- Posted
- May 26, 2016
Healthy lifestyle can prevent half of cancer deaths, study finds
A new study has found that eliminating smoking, drinking in moderation, maintaining a healthy weight and exercising could prevent more than half of cancer deaths and cut new cases of cancer by 40 percent to 60 percent (Source: “Scientists have determined how we can prevent half of all cancer deaths,” Washington Post, May 19, 2016).
The study, which was published in the journal JAMA Oncology, used large ongoing studies that have closely followed the health and lifestyle habits of tens of thousands of female nurses and male health professionals. They divided people into two groups: a low-risk group that did not smoke, drank no more than one drink a day for women or two for men, maintained a certain healthy body mass index, and did two-and-a-half hours of moderate aerobic exercise a week or half as much vigorous exercise.
The team compared cancer cases and cancer deaths between the low- and high-risk groups and found that for individual cancers, the healthy behaviors could have a large effect on some cancers. The vast majority of cases of lung cancer were attributable to lifestyle, as well as more than a fifth of cases of colon cancer, pancreatic cancer and kidney cancer.
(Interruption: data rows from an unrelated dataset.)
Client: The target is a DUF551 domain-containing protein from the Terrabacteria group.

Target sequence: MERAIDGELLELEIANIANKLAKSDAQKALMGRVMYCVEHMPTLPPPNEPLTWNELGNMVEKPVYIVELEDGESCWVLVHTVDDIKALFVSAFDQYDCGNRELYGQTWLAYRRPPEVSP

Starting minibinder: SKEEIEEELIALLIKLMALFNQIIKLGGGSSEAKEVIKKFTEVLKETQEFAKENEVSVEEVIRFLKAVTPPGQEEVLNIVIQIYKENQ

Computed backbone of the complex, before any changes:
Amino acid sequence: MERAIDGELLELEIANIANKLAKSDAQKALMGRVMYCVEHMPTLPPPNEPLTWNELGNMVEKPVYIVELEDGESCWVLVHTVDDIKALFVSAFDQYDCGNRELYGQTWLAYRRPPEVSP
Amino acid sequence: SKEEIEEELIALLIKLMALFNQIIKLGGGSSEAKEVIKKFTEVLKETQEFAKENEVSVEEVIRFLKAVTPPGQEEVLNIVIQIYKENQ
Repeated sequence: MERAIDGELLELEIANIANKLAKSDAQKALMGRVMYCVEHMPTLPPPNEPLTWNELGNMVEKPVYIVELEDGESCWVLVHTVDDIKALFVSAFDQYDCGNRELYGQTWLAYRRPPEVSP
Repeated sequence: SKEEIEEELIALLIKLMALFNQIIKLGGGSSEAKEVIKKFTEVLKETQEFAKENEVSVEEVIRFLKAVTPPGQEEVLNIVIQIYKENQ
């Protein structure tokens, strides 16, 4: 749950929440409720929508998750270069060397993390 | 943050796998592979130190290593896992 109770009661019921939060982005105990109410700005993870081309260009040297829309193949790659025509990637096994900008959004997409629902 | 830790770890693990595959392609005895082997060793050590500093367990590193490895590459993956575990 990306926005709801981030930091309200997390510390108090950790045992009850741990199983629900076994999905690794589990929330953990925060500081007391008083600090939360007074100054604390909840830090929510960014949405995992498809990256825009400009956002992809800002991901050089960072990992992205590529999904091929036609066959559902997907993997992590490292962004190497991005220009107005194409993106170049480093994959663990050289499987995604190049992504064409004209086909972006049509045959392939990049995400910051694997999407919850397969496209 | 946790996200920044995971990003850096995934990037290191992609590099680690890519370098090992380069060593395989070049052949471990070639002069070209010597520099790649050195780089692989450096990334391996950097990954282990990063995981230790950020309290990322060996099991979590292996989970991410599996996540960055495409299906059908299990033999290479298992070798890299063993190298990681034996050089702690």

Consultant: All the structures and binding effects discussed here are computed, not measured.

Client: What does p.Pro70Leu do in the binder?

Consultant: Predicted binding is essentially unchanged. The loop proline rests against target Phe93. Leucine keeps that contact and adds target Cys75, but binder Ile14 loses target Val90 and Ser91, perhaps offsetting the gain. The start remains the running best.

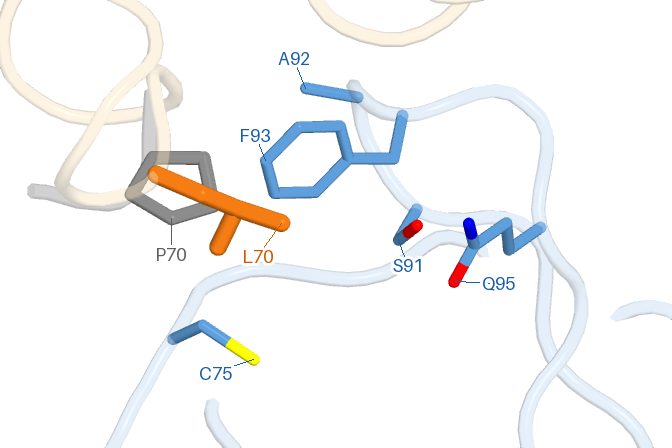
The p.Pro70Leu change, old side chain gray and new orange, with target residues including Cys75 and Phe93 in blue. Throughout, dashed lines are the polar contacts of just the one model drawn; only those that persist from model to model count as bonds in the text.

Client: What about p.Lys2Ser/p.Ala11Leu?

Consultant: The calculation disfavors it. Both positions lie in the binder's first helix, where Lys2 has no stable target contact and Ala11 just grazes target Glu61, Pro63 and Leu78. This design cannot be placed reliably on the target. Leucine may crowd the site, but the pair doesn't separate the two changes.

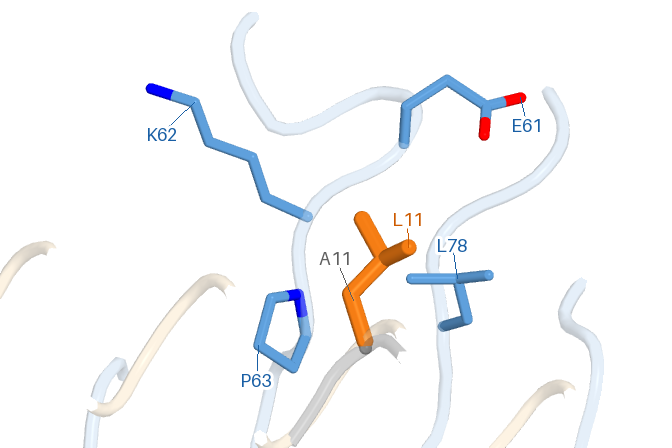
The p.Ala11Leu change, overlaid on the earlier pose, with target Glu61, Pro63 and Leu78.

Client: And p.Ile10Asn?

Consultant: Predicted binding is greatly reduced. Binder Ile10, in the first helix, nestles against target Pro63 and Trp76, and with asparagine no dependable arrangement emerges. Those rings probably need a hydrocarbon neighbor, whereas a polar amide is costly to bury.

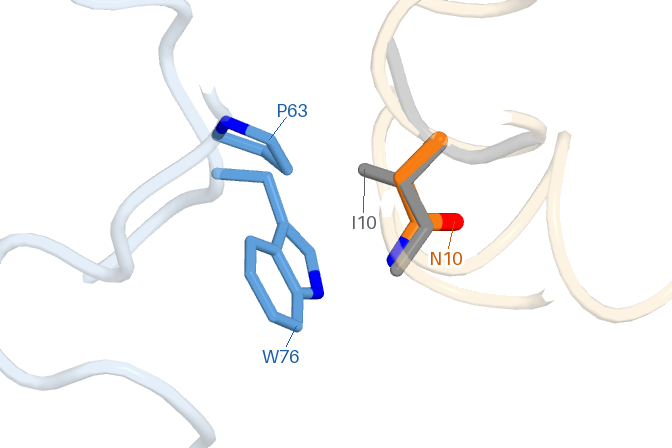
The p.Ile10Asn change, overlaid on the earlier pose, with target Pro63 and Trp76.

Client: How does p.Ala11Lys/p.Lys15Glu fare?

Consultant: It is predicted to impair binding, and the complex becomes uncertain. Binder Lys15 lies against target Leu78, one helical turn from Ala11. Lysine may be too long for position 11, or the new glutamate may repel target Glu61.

There are caveats to the study, however. The high-risk group in the study is healthier than the general U.S. population, so there are reasons the numbers may be slightly overestimated. But Mingyang Song, the researcher who led the work, argues the numbers are a good approximation because they may be underestimating the effects of lifestyle, too, because they selected a narrow range of lifestyle factors.